I'm in an anguish of frustration at not being able to capture what I'm talking about with my camera. I've snapped some nice pictures of trees, balconies, traffic, but what I'm dying to do is get some close ups of the people and the spaces they inhabit. My western sensibilities keep blocking me from intruding on their privacy all the while I see them conducting their lives unselfconsciously in public as if privacy were a non-issue. Anybody want to lay some advice on me here? I know my Swiss friend Mireille would get some sensational pictures. She's a person for whom strangers gladly exchange their privacy for a little attention. Unlike me, she doesn't look like a CIA agent.

The one English (almost) phrase every Hanoian seems to know is "Hello, motobi'..?" If you're a Westerner you can't walk ten feet without hearing it. Every Vietnamese man with a motorbike is, at least potentially, a 'xe om' or taxi driver. Think about it. If the poverty line in the city is 12 million dong a year, one merely has to earn 33,000 dong a day to stay out of poverty. A ten minute ride costs about 20,000 dong, so if a man can find two good customers a day he can make a living.
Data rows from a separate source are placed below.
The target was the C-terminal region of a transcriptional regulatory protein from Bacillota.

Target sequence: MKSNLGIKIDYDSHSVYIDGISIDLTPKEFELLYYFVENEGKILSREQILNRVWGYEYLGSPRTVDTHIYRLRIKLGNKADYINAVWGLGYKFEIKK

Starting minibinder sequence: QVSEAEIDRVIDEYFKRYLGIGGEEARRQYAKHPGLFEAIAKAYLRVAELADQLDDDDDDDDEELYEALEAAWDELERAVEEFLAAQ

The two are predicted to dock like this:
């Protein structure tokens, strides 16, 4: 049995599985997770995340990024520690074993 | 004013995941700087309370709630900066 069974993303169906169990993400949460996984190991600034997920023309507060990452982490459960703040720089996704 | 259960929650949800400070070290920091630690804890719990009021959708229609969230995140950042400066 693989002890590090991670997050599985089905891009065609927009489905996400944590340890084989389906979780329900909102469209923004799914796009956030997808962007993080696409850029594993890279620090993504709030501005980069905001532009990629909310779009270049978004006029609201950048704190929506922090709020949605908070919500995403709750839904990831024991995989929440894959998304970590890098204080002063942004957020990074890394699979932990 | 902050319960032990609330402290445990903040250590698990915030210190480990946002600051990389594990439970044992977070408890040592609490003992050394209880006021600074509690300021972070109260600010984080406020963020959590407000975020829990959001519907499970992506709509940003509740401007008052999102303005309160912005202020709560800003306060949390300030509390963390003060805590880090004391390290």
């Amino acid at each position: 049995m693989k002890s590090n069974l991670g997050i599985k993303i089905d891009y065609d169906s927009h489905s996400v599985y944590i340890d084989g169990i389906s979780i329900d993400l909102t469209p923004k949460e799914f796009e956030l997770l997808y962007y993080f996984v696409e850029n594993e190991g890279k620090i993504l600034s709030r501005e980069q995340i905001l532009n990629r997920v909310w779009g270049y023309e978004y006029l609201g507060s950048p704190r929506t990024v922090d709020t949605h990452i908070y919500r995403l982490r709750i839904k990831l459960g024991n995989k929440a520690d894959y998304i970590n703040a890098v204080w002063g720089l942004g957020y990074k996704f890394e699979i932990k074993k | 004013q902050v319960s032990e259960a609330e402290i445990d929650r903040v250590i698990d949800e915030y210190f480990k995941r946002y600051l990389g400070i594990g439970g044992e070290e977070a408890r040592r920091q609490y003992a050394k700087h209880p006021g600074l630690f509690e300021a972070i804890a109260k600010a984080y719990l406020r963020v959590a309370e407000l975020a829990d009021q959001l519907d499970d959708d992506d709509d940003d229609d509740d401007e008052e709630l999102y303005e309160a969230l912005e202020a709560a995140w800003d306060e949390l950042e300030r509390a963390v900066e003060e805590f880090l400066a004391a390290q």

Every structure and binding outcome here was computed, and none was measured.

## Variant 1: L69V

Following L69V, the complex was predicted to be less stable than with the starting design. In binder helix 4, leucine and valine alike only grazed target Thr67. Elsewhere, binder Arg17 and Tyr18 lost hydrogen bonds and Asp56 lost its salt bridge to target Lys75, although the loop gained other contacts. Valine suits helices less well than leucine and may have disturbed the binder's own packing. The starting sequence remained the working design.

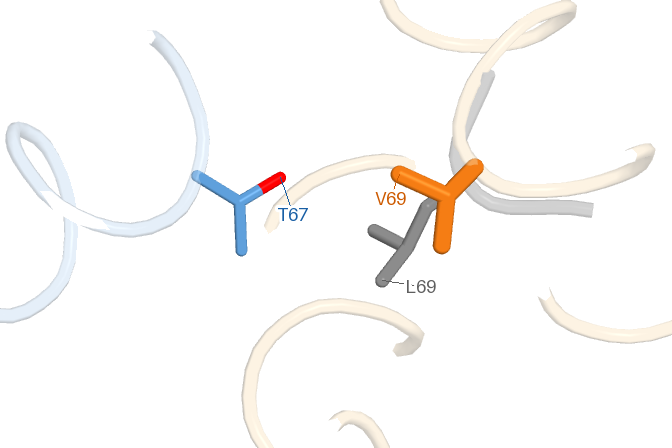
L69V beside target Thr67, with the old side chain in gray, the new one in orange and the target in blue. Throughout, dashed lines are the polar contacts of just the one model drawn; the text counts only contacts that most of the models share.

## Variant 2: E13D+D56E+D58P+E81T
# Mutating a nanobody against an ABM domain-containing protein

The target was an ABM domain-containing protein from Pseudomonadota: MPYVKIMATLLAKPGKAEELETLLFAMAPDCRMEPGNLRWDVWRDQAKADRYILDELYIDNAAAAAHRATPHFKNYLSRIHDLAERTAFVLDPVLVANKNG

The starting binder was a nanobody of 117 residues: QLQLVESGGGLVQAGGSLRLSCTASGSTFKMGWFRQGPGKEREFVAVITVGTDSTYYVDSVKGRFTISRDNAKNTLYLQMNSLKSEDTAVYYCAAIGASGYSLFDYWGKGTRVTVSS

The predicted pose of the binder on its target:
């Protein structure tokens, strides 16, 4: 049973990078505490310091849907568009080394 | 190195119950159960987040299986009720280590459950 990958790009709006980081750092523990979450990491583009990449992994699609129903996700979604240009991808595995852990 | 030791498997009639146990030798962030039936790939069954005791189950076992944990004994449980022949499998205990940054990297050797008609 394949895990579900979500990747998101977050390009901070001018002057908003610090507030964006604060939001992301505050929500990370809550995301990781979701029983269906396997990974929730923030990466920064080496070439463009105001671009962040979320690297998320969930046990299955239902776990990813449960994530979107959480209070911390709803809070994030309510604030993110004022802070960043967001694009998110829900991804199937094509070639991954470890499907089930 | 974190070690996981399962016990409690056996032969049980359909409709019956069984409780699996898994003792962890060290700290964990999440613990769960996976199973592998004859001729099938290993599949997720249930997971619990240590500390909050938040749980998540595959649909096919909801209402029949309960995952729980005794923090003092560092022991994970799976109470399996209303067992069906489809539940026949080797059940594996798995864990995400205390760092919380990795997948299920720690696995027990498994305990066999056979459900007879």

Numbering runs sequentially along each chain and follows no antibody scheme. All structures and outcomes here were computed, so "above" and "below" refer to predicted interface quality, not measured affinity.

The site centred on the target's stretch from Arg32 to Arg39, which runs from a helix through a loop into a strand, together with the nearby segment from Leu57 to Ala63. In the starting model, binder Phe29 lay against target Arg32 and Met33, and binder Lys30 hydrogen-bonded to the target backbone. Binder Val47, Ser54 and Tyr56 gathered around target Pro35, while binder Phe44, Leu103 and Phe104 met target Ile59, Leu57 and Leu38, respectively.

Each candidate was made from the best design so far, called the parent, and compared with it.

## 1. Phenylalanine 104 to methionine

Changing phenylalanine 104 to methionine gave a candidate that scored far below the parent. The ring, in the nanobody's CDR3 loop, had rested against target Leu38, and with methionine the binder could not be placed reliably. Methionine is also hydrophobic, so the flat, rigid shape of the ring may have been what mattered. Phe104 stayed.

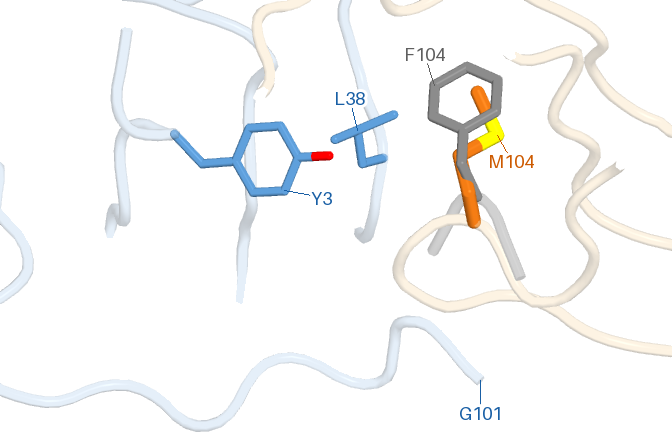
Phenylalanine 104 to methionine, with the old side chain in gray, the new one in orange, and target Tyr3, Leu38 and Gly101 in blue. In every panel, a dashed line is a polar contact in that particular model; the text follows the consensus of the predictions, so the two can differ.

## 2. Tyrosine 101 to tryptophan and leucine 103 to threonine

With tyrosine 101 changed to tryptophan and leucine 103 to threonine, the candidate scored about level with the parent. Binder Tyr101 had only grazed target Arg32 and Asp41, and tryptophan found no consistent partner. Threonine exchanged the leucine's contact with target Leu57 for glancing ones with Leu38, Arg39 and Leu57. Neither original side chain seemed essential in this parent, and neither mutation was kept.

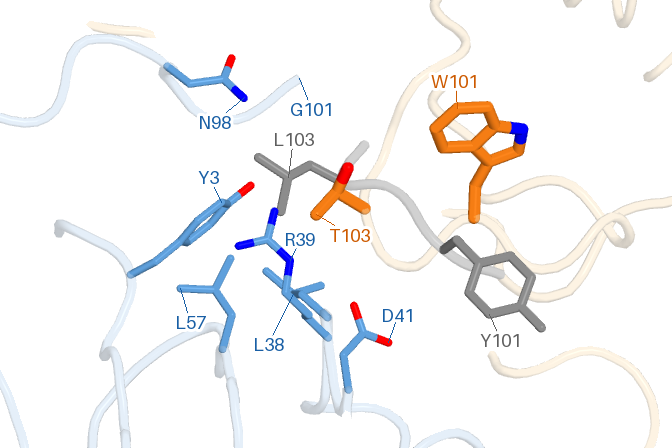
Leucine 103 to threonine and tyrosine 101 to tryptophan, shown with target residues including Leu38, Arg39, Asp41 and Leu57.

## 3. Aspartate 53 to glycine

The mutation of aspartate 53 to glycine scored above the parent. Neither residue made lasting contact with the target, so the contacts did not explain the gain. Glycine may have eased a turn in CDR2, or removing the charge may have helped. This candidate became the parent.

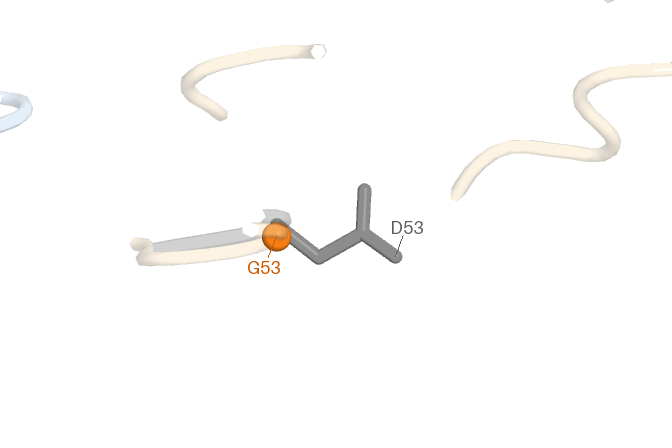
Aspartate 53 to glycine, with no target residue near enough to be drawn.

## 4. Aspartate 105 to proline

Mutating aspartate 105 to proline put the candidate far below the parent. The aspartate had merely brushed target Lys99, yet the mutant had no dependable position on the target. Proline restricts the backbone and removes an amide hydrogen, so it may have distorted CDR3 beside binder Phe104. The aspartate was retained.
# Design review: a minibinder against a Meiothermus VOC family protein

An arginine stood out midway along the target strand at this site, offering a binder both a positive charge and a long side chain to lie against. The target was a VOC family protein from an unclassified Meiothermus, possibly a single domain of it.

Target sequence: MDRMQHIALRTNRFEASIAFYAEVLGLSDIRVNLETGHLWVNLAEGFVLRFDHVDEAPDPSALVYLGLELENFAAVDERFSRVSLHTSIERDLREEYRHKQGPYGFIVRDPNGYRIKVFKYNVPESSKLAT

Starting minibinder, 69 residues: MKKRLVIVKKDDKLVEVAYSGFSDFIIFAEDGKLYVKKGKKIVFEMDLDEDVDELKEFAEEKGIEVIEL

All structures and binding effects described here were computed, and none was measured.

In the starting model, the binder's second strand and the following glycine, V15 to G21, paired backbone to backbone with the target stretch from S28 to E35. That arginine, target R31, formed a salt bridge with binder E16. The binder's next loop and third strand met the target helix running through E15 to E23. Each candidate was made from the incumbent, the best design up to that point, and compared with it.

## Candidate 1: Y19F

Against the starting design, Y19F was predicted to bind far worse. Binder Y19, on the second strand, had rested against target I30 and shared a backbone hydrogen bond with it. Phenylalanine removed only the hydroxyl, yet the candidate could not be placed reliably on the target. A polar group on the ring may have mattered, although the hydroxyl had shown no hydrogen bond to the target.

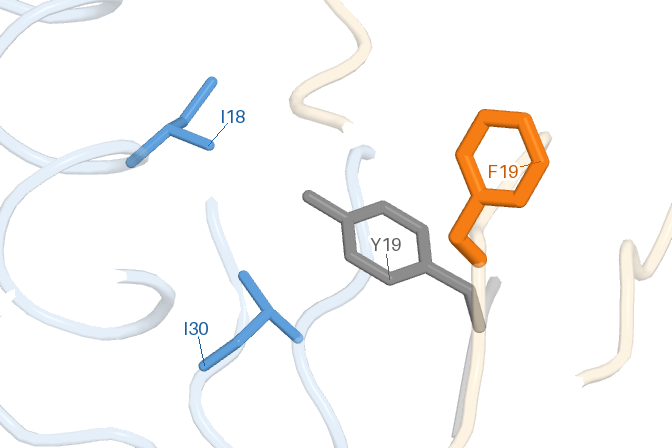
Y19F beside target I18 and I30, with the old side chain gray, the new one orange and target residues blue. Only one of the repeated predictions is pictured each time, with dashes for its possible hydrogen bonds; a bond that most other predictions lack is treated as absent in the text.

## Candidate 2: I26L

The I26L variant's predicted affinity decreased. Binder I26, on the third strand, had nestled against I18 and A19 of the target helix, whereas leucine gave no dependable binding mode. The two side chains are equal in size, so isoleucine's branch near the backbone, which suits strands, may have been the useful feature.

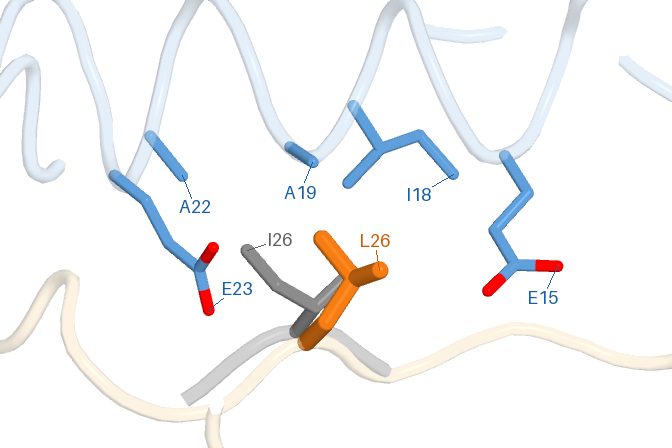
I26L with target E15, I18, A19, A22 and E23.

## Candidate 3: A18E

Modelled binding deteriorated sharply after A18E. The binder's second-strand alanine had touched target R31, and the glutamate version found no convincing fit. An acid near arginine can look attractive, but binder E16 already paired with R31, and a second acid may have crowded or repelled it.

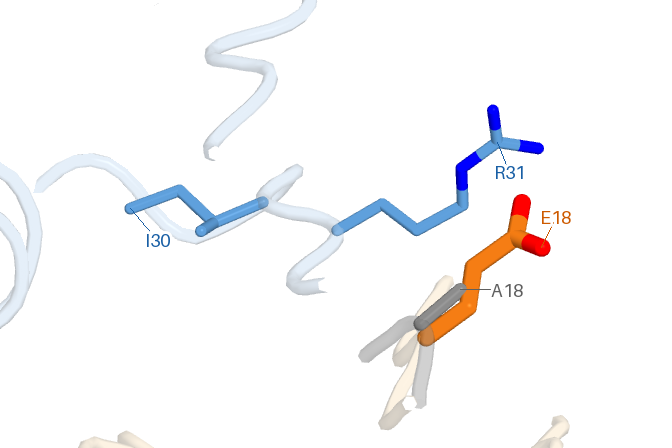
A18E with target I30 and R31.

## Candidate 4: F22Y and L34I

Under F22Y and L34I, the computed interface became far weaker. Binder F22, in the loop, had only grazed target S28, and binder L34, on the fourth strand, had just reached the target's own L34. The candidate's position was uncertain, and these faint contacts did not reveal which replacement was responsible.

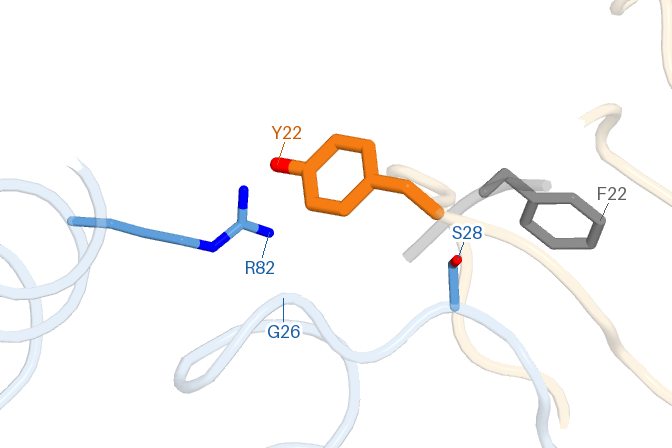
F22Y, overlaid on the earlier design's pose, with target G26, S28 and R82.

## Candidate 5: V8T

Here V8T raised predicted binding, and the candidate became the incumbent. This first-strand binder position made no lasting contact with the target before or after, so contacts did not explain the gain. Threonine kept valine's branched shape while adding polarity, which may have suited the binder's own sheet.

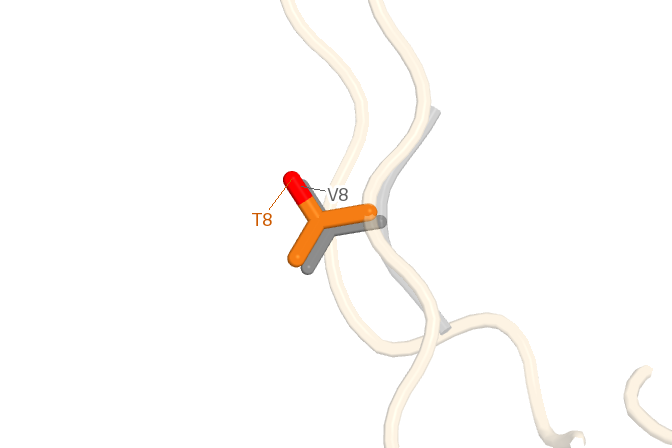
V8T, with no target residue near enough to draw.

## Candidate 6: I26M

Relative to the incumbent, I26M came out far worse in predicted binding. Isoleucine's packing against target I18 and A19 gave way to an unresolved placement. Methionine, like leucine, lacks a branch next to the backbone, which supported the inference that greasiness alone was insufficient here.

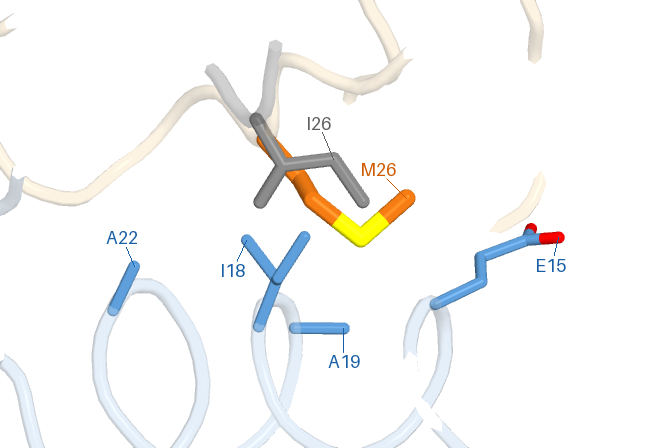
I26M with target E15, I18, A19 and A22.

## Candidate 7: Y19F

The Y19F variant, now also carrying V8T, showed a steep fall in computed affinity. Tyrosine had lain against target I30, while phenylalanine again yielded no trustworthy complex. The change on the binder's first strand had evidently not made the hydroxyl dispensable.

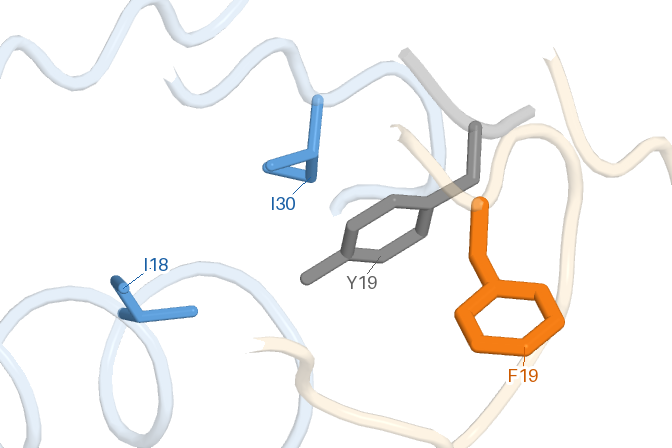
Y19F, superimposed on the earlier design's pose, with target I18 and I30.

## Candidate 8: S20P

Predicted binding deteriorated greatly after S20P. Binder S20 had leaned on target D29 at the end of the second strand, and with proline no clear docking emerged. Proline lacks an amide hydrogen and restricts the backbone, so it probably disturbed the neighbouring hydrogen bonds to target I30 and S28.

There are several xe oms on every block in Hanoi, and since it doesn't cost anything to ask, you can expect to get asked by every single driver you walk past. Some of them are damnably persistent. One wanted to shake my hand. Because it seemed rude to refuse, I shook his hand and then he didn't want to let go. I have to say this for the Vietnamese, though. Something like that could have turned ugly in some countries, but even this "Klingon" shared an amiableness that seems almost universal here. I'm sure there are some bad men in a town this size, but so far I haven't seen a single argument, rude gesture, or threatening look. Equanimity rules here.

News item: a man found 56 unexploded bombs this week on a river bank in a suburb of Hanoi near Long Bien Bridge. These, of course, are left over from the Vietnam War (known to the Vietnamese as "the American War"). How they could have remained undiscovered for 35 years in such a crowded area is a mystery.

1 comment:

The Napkin Dad said...

Hey there,
I take photo of people often and I find the best help in that regard is to 1. Ask nicely, introduce yourself, and smile. 2. Explain what you want the photo for; to send back home, to show to a friend, etc. 3. Have a card to give to them (with your blog address on it in your case).
While many may not have computers or know of blogs, many actually will I bet. I think once you start asking and taking photos you will get a feel for whom and when it is ok, for whom and when it is not.
But if the city is a amiable as you say, then I can't imagine you would get much more than a kind 'no' at the worst.